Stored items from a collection
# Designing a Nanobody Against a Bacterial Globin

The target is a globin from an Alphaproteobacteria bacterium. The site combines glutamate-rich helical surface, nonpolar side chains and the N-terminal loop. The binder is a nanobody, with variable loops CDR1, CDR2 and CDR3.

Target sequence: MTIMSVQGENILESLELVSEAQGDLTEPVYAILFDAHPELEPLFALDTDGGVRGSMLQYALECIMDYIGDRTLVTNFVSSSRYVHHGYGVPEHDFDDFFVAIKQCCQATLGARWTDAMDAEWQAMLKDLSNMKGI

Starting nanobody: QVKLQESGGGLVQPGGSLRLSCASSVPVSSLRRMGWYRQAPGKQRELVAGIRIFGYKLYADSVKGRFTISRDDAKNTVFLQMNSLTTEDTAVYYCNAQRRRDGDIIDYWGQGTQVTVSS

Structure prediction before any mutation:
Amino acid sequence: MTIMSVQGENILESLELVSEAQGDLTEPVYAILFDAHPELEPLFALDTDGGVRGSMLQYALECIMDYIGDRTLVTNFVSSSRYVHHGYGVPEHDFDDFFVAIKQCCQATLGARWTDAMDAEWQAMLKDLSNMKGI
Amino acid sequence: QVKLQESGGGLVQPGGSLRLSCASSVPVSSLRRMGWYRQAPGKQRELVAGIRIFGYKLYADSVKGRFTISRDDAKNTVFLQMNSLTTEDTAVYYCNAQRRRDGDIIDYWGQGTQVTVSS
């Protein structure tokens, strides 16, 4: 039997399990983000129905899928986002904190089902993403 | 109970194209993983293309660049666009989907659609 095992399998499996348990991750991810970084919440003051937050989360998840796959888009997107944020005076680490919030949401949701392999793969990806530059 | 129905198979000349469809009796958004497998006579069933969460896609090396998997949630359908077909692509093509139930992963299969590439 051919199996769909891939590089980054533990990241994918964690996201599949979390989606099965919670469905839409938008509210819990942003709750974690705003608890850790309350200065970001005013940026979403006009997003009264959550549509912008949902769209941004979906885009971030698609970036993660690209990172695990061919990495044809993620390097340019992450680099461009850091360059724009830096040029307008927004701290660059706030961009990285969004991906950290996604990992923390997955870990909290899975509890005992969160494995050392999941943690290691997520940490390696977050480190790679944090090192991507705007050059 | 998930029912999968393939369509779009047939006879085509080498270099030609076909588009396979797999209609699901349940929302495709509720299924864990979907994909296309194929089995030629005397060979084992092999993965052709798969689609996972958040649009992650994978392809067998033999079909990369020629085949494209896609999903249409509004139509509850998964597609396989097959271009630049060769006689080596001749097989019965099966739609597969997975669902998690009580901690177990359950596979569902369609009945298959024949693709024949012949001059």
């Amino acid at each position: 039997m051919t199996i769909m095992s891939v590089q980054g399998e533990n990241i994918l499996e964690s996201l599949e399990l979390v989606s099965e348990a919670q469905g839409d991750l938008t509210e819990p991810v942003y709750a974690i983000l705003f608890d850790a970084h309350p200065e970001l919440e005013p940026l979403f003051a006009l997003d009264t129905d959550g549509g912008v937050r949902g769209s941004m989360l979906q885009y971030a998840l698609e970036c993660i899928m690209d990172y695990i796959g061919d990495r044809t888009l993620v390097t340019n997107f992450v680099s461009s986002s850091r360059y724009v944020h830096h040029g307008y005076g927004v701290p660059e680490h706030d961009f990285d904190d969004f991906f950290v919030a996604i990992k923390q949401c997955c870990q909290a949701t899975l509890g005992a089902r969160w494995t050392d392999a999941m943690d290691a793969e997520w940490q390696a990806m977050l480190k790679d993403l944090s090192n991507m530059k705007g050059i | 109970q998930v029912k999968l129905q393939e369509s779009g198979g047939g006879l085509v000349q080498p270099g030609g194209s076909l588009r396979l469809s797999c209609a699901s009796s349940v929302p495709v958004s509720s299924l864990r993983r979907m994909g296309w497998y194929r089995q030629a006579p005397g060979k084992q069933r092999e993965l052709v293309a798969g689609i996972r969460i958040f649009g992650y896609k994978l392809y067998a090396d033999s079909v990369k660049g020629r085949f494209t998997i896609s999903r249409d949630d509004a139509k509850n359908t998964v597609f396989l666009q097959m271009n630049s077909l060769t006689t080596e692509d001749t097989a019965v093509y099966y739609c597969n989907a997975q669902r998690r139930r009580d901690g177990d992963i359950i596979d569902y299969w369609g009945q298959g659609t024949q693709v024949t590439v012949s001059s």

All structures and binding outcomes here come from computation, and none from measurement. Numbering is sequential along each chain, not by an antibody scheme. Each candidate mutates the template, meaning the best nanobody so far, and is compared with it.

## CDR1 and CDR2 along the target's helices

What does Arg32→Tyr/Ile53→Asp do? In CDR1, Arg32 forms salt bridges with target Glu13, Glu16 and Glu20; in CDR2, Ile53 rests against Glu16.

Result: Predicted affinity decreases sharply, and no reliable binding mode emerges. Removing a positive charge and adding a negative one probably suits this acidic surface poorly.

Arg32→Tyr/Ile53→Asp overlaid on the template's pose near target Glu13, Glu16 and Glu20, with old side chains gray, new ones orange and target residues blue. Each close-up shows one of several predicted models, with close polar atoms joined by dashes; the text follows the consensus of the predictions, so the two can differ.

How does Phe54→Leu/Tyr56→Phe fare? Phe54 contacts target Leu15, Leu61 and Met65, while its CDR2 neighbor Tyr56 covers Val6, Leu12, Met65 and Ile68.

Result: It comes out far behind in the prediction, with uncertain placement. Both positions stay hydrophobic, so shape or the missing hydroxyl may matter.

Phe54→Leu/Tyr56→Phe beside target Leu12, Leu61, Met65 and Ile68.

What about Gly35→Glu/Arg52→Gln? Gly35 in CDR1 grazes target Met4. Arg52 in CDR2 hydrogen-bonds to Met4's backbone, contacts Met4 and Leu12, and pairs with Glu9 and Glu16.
---
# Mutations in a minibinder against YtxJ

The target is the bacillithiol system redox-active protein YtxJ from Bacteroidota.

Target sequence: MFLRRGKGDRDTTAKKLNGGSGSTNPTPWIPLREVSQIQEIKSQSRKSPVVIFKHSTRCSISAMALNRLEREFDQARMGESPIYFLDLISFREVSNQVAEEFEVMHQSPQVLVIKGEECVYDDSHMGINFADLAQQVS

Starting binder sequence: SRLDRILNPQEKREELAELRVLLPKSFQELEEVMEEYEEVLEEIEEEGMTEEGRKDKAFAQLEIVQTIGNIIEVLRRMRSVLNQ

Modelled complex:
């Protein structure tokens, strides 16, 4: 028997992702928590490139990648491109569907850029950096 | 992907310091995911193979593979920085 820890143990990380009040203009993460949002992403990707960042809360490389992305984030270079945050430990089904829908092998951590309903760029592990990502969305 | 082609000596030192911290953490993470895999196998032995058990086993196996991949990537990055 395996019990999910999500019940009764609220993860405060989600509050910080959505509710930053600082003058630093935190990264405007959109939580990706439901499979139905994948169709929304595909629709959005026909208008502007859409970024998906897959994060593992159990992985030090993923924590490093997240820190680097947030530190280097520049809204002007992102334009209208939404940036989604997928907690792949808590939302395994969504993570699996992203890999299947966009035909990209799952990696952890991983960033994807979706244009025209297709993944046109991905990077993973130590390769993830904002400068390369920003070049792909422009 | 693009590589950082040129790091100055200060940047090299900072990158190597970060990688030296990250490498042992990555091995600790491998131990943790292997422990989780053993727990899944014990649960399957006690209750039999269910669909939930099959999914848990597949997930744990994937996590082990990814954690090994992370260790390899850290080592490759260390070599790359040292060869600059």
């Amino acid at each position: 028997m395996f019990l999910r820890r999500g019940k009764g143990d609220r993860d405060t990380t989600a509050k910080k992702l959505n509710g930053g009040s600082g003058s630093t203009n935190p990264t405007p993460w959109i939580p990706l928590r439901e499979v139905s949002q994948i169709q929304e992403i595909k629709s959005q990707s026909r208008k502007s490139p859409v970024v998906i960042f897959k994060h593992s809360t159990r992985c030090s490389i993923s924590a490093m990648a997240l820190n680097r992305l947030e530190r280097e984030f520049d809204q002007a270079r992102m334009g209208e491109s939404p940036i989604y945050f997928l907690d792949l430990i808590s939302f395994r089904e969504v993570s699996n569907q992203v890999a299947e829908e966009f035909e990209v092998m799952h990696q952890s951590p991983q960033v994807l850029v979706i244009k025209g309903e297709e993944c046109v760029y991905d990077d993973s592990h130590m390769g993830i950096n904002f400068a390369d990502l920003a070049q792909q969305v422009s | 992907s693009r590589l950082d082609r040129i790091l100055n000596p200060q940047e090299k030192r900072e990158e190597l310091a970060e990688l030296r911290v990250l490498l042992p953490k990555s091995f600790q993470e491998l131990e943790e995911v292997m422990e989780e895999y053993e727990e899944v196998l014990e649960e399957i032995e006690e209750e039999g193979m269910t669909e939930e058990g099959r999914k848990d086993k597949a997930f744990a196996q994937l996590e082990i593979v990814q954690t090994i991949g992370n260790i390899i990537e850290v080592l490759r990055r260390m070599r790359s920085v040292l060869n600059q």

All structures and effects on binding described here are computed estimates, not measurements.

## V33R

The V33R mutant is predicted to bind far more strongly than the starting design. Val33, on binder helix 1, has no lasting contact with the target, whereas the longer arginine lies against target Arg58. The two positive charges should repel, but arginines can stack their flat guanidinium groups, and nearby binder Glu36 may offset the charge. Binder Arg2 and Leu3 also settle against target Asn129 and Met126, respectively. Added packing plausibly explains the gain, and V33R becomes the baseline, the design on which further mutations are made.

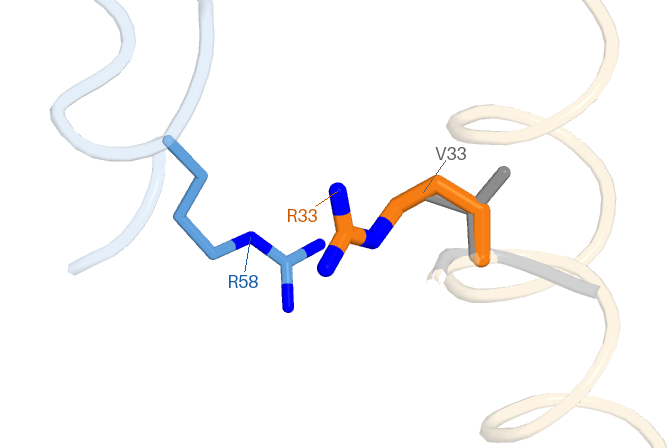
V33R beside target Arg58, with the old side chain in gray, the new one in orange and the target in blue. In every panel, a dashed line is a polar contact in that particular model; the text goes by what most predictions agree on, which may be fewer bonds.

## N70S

__Problem__. Wherever the string "binding" occurs in the data, copy the line that holds it.

__Task response__.
All structures and binding outcomes here come from computation, and none from measurement. Numbering is sequential along each chain, not by an antibody scheme. Each candidate mutates the template, meaning the best nanobody so far, and is compared with it.
Result: Predicted affinity decreases sharply, and no reliable binding mode emerges. Removing a positive charge and adding a negative one probably suits this acidic surface poorly.
All structures and effects on binding described here are computed estimates, not measurements.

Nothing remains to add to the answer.